═════ Records provided ═════

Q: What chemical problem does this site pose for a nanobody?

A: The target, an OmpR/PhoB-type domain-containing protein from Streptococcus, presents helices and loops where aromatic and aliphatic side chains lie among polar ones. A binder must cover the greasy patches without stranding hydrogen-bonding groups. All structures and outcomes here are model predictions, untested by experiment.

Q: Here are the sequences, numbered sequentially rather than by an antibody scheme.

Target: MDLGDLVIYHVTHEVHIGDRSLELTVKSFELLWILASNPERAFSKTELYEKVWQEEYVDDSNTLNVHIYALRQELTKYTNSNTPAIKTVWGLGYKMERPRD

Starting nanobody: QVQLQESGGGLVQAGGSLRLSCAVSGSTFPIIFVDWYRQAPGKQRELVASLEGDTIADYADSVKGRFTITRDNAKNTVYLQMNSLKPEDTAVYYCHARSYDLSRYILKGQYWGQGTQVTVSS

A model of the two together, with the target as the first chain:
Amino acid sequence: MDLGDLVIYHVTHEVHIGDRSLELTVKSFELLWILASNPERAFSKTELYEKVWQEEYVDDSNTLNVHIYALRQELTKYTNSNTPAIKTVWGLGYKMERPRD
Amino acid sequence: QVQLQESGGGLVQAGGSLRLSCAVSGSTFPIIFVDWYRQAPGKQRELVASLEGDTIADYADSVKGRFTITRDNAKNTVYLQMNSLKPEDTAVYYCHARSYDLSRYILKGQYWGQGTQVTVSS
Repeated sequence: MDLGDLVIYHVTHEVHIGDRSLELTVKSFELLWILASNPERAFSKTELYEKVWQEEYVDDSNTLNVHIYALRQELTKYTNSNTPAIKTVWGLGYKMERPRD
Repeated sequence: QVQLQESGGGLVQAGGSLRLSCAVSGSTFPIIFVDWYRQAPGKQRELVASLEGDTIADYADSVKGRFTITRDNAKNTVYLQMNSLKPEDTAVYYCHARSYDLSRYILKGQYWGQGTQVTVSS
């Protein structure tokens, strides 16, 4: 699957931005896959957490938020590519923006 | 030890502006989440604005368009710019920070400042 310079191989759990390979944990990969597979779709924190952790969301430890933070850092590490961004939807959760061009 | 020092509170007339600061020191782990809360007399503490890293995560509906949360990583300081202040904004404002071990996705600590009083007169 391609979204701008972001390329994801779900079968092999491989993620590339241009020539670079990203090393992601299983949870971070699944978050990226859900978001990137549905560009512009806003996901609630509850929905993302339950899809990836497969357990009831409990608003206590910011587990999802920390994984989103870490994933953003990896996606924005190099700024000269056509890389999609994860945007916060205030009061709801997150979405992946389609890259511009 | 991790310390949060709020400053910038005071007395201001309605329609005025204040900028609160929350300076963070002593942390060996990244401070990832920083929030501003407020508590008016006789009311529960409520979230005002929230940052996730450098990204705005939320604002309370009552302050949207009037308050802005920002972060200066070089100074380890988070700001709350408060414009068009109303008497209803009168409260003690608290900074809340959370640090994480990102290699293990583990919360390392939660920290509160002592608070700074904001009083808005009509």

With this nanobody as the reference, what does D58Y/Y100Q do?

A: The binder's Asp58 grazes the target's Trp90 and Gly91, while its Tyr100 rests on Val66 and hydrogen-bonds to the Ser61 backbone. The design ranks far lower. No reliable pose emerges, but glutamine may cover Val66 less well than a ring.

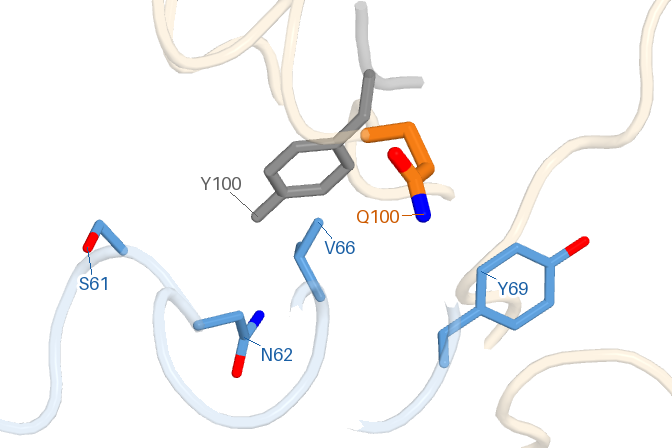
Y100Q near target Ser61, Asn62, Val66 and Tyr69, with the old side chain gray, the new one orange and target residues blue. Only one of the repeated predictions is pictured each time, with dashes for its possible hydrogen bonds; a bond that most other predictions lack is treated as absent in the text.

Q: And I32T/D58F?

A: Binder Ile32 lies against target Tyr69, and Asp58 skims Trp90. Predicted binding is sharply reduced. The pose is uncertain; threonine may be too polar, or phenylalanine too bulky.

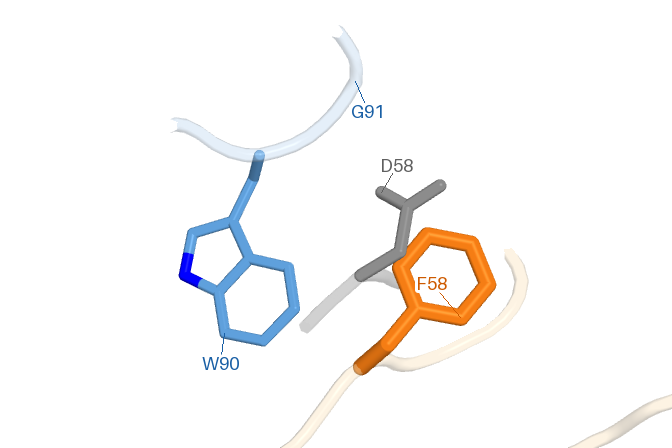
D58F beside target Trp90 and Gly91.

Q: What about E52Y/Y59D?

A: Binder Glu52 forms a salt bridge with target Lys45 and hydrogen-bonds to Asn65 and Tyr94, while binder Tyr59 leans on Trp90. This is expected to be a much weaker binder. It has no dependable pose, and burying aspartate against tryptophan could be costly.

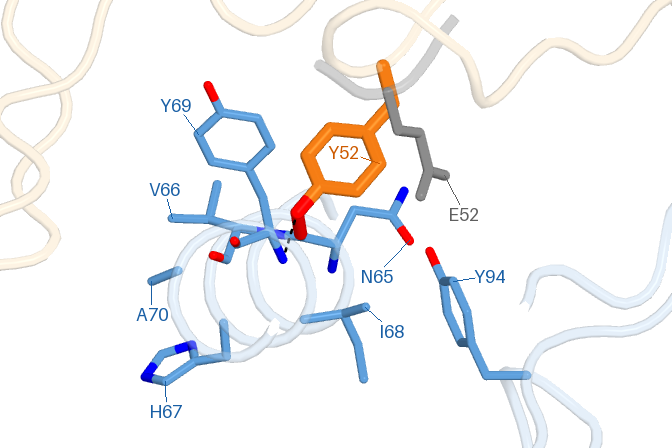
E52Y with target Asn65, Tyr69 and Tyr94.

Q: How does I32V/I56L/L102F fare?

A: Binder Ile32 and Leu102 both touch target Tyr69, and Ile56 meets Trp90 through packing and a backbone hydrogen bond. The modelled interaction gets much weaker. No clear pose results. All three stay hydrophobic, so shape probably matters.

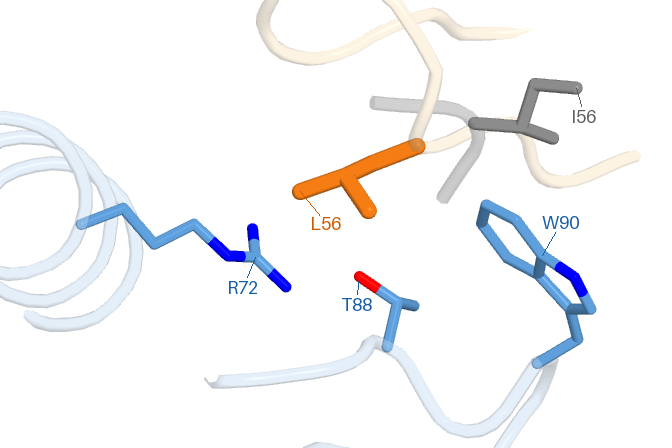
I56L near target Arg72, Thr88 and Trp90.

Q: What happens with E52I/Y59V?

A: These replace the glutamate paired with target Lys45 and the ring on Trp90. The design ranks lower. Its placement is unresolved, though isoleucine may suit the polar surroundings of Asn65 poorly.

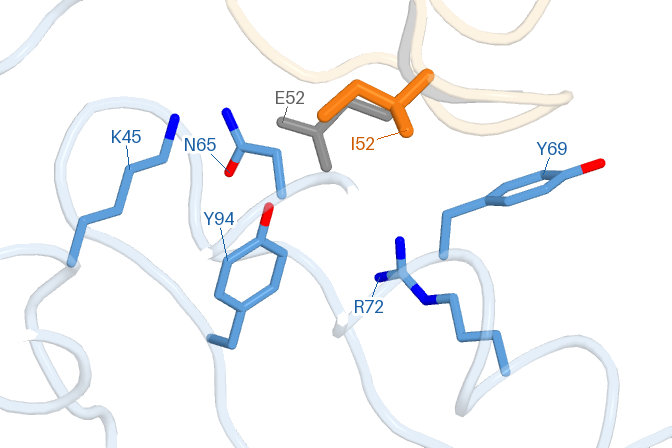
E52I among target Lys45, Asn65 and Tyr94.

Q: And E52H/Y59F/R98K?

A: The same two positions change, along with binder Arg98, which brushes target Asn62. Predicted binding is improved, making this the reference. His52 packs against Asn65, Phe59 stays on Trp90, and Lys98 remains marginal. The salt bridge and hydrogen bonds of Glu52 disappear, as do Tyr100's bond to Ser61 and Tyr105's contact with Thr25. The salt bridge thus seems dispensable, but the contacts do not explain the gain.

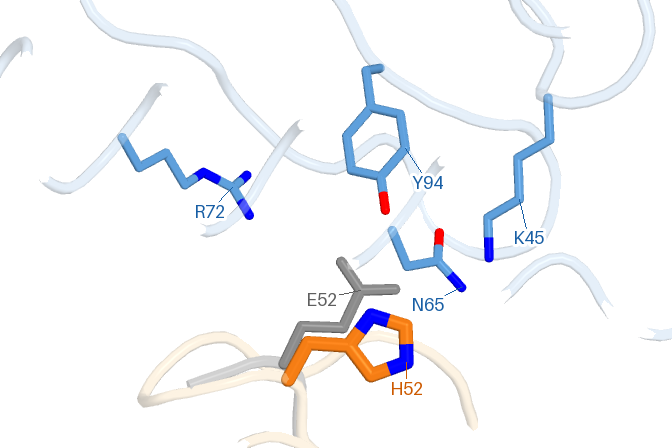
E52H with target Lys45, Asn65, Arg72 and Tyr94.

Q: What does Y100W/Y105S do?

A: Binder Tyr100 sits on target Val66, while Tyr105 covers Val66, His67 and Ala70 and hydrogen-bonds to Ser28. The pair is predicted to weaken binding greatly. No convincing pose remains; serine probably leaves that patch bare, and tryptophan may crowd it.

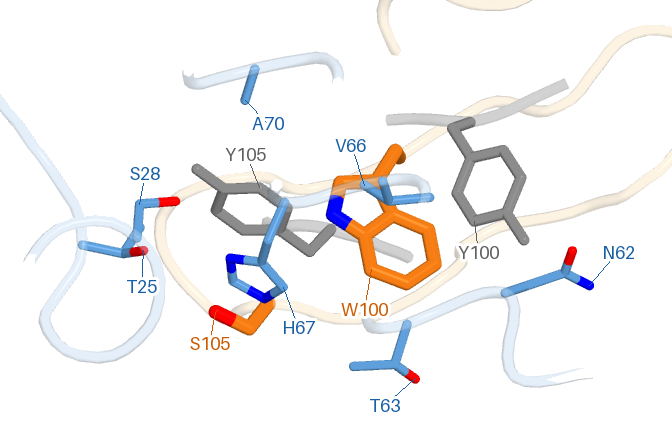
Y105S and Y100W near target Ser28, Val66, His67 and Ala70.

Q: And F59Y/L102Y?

═════

Goal of the exercise
Pull every line containing the string "ranks" out of the data above and copy it.

Solution for this exercise
A: The binder's Asp58 grazes the target's Trp90 and Gly91, while its Tyr100 rests on Val66 and hydrogen-bonds to the Ser61 backbone. The design ranks far lower. No reliable pose emerges, but glutamine may cover Val66 less well than a ring.
A: These replace the glutamate paired with target Lys45 and the ring on Trp90. The design ranks lower. Its placement is unresolved, though isoleucine may suit the polar surroundings of Asn65 poorly.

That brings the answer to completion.